The lack of reliable statistics is the biggest disadvantage and acts as a barrier to proper solid waste management in any country [1]. It is very challenging for the local government or policymakers to draw any useful conclusion for the proper handling or management of solid waste without any related and informative statistics of solid waste [6,11]. This study prepared the predictive model with the ability to predict the data for the past, present and future years. Different models are generated under different scenarios using the multi-linear regression (MLR) approach. The urban solid waste generation rate is correlated to six independent socio-demographic and economic parameters. The population and GDP per capita were found to be most effective for developing a predictive model for urban SWGR in Laos. It is found that the growing urban population and growing economy will lead to an increase in the amount of SWGR in the urban region of Laos. The SWGR will reach 0.98 Mt in the year 2030 with a 3.50 million population and USD (United States Dollar) 4229 of GDP per capita.
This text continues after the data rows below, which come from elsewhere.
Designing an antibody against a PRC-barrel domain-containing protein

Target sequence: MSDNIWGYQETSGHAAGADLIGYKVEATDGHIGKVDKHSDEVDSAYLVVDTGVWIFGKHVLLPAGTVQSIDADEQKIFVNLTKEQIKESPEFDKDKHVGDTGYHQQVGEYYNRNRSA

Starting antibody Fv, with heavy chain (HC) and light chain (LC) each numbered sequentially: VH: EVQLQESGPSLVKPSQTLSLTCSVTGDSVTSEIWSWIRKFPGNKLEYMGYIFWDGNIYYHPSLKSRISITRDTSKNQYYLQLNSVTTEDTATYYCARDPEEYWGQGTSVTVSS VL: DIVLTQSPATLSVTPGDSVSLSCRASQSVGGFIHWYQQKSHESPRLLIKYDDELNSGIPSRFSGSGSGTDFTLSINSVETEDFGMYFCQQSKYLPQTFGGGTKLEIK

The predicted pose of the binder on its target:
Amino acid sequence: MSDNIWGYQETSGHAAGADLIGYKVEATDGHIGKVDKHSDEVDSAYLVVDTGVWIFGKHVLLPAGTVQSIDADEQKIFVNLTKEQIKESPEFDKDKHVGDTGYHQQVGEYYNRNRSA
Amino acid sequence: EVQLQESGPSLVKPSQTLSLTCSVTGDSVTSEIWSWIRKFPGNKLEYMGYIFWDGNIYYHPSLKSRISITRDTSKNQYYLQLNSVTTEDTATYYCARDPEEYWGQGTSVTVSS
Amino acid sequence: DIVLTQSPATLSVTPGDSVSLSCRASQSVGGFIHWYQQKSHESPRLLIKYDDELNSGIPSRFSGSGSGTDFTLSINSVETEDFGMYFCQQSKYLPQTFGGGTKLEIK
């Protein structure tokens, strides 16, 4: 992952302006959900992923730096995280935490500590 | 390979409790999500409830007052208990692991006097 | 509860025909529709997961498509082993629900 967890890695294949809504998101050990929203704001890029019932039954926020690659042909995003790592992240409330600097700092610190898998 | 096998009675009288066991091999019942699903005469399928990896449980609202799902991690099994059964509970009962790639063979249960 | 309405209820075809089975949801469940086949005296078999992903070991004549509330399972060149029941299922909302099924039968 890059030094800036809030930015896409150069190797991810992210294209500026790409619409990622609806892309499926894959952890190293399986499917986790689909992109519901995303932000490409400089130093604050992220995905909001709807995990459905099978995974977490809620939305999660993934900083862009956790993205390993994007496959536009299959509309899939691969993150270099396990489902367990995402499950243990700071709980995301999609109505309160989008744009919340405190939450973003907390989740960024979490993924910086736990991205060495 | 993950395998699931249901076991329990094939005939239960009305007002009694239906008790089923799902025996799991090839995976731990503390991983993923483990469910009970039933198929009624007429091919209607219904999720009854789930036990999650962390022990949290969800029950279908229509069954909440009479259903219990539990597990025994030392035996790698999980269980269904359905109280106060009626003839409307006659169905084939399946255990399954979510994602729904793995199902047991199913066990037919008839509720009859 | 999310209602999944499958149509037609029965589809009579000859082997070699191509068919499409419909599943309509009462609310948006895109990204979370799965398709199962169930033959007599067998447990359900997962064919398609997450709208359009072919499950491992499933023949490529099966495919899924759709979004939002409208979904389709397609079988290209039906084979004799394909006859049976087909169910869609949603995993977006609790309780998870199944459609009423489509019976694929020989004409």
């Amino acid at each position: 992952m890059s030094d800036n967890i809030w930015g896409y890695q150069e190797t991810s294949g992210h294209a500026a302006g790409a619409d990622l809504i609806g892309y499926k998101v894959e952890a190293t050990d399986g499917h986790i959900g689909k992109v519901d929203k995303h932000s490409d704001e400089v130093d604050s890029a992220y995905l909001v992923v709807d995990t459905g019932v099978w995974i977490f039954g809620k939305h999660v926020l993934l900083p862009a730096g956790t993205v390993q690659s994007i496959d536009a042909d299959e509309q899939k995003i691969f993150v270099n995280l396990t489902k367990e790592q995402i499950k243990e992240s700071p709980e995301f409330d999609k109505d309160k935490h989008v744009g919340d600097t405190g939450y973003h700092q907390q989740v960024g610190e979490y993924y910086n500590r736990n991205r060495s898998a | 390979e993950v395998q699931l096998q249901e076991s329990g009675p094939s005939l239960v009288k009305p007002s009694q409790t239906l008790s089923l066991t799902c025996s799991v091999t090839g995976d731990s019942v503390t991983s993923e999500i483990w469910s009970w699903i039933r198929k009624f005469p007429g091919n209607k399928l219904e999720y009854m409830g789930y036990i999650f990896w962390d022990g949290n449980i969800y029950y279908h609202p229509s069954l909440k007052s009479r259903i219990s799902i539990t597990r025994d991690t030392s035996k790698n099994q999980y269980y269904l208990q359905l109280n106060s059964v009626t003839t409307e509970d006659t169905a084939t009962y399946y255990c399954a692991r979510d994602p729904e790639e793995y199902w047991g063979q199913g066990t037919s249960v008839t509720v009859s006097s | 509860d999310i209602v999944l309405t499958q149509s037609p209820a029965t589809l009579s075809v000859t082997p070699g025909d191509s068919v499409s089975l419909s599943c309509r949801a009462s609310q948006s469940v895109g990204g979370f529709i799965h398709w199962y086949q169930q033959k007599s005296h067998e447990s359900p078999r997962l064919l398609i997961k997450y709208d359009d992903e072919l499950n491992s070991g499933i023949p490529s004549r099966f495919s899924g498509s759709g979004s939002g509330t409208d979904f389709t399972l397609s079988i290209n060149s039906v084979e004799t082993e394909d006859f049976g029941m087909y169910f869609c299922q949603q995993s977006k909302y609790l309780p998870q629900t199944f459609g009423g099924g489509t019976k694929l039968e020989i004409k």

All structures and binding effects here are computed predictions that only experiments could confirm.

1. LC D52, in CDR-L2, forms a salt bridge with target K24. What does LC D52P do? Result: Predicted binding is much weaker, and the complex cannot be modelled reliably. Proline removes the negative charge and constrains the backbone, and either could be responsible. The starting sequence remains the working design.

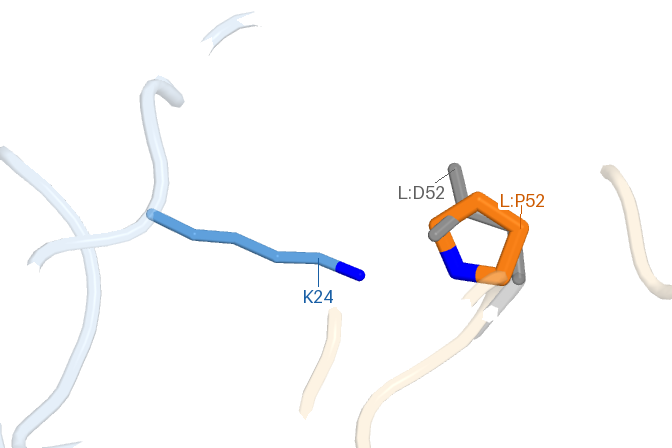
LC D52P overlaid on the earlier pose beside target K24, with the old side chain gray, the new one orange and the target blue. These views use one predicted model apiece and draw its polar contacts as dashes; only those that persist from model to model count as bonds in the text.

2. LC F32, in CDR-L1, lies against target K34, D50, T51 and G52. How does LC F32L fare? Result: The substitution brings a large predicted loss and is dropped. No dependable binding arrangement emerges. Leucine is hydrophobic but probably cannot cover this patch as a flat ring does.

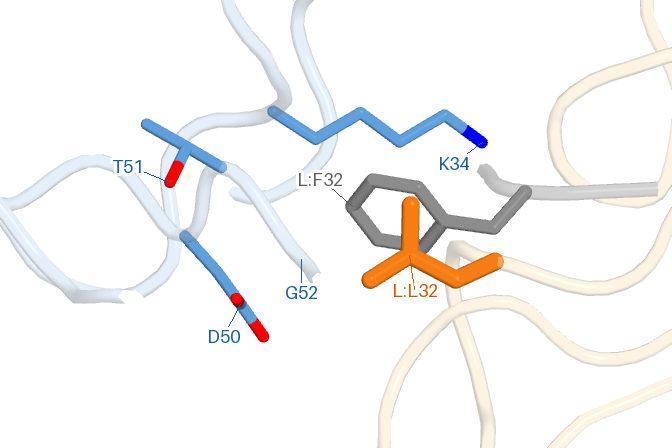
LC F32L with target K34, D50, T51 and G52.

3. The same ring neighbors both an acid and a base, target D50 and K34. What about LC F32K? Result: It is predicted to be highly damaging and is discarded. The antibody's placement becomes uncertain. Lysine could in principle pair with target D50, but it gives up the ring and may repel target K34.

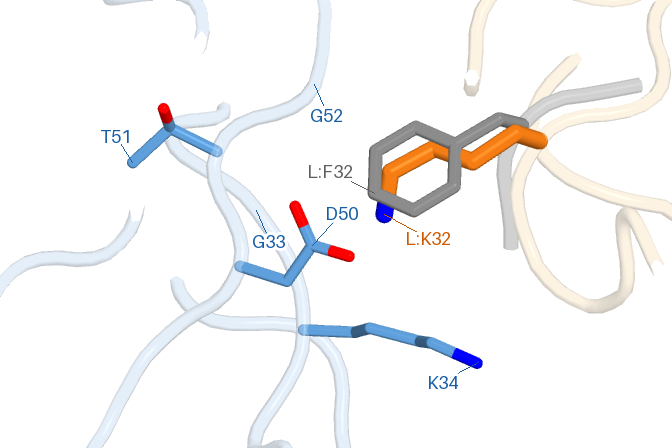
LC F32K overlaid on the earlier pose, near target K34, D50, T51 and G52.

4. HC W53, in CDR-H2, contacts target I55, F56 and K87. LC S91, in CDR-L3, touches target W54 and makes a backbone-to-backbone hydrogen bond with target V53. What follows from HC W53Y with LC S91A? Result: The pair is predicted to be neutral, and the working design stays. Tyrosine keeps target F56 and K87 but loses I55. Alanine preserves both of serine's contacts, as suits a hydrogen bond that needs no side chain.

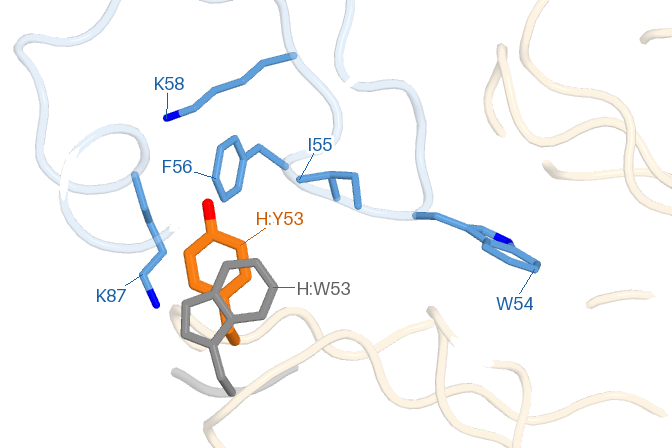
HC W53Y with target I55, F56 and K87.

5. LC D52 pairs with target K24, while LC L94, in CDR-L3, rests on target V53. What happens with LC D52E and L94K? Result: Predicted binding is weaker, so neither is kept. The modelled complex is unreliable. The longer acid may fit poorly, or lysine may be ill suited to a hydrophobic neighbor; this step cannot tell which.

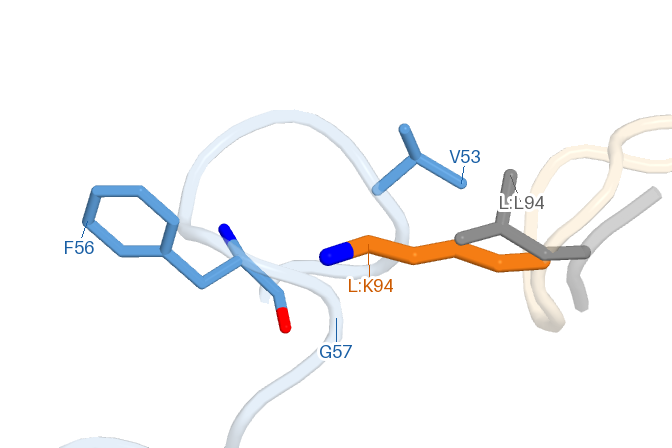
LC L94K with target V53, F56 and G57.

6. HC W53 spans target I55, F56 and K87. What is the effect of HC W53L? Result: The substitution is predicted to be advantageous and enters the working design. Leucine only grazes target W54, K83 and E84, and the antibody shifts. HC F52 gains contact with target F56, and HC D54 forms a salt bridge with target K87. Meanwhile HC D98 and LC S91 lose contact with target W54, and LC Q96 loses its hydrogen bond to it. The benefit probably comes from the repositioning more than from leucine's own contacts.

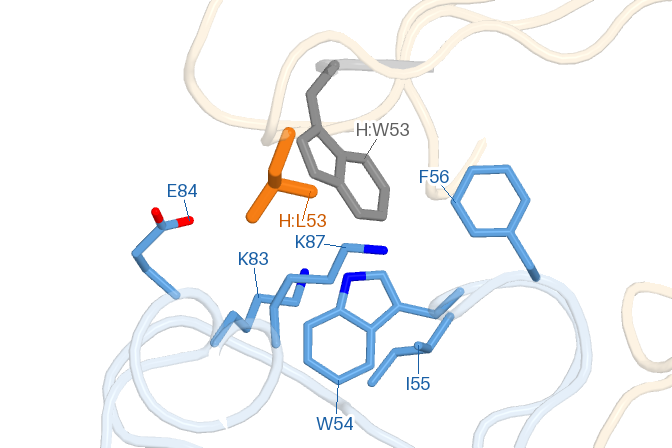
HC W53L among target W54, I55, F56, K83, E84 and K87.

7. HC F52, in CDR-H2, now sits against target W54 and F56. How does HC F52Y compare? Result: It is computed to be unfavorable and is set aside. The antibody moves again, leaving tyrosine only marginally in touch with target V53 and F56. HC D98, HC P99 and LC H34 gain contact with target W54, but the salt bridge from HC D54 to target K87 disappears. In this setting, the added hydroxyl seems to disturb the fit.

This amount of waste generation for the urban region will increase to 1.5 Mt in the year 2050 with 5.2 million of population and GDP per capita of USD 6998. The validity and accuracy of the model are estimated by the value of R square, adjusted R square with key performance indicators, i.e., MAE, RMSE and MAPE. Among seven models of four scenarios, Model 2 of Scenario 4 is predicted as the best model with R² value as 0.999, adjusted R² as 0.999, MAE value as 1886.40, RMSE value as 3030.74 and MAPE value as 0.67. Moreover, this study also shows the predicted results for the input variables, i.e., population and GDP per capita up to the year 2050.

The study highlights the implications in the context of developing countries. The need for peaceful waste management is required in this region of the world, as they are trying to be at par with the developed nations. The implication of these simple steps could be magnified in processing and developing the waste system in this country. The trial of estimation of these factors for future waste generation may indeed beneficial for the government to make a sustainable waste management policy.

5. Conclusions

The predicted data for urban population, GDP per capita and urban solid waste generation rates will help the policymakers and the government to create a proper sustainable solid waste management policy in the country. It also provides future scope for researchers working on solid waste management in Laos. The easy explanation of the work will urge the researchers to use this technique for developing the solid waste management database in developing countries. The limitation of this study is the non-availability of enough data for developing the model. In the future, a large dataset and a wide range of socio-demographic and economic parameters can be considered to further improve the scope of the methodology and developed models.